Assignment:
Copy each line of the entries below that contains the string "backbone".
************
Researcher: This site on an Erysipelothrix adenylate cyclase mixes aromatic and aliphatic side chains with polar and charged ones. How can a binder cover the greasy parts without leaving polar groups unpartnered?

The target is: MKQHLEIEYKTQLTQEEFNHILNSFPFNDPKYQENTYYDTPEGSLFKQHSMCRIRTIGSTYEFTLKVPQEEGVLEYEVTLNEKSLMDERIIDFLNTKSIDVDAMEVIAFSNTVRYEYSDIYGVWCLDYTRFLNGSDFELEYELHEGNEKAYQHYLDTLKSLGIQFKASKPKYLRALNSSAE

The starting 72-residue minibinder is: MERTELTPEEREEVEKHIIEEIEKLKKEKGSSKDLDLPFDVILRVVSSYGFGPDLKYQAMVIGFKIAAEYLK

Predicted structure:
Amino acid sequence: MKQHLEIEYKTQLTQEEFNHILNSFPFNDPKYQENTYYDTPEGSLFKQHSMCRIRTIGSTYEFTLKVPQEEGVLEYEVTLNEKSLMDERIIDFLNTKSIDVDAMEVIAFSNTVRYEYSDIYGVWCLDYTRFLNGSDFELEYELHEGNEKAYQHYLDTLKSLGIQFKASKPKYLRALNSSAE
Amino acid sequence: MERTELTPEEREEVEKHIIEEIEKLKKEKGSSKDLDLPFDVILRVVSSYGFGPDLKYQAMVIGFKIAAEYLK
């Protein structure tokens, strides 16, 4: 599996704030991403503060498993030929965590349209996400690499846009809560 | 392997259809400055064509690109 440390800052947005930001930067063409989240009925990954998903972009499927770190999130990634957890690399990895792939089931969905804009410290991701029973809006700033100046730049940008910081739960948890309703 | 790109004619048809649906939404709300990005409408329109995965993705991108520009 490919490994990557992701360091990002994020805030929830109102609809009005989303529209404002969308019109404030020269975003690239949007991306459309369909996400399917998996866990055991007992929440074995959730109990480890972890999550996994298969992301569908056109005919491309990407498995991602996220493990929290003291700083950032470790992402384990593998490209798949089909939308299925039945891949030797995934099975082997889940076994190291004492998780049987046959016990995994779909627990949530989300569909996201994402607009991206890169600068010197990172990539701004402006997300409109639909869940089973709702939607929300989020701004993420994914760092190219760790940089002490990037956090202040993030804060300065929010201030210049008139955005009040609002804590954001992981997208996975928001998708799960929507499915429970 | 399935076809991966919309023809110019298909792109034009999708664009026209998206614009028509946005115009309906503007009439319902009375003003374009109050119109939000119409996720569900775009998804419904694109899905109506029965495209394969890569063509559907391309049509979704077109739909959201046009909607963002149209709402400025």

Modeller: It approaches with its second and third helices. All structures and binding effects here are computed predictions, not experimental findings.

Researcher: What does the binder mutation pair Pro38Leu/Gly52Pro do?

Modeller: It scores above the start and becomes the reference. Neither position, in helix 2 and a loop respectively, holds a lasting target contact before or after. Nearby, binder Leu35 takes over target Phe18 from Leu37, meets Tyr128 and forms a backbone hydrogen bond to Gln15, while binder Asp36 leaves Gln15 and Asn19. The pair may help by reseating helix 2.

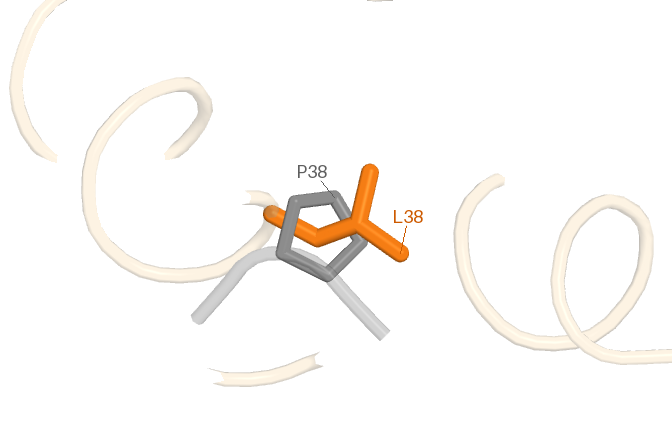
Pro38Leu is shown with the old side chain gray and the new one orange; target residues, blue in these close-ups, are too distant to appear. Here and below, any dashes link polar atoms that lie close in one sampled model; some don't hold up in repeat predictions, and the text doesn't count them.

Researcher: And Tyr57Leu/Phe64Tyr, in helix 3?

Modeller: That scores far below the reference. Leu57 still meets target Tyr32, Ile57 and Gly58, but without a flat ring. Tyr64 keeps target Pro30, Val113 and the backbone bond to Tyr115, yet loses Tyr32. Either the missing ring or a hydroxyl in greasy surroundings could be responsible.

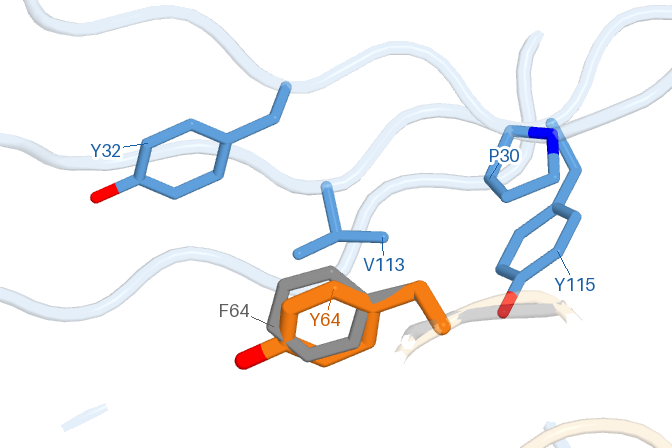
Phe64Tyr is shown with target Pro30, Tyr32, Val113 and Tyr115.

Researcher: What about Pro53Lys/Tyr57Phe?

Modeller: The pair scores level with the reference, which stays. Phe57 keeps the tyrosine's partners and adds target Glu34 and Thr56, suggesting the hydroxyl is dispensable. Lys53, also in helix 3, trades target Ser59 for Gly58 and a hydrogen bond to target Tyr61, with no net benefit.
************
Solved exercise:
Modeller: It scores above the start and becomes the reference. Neither position, in helix 2 and a loop respectively, holds a lasting target contact before or after. Nearby, binder Leu35 takes over target Phe18 from Leu37, meets Tyr128 and forms a backbone hydrogen bond to Gln15, while binder Asp36 leaves Gln15 and Asn19. The pair may help by reseating helix 2.
Modeller: That scores far below the reference. Leu57 still meets target Tyr32, Ile57 and Gly58, but without a flat ring. Tyr64 keeps target Pro30, Val113 and the backbone bond to Tyr115, yet loses Tyr32. Either the missing ring or a hydroxyl in greasy surroundings could be responsible.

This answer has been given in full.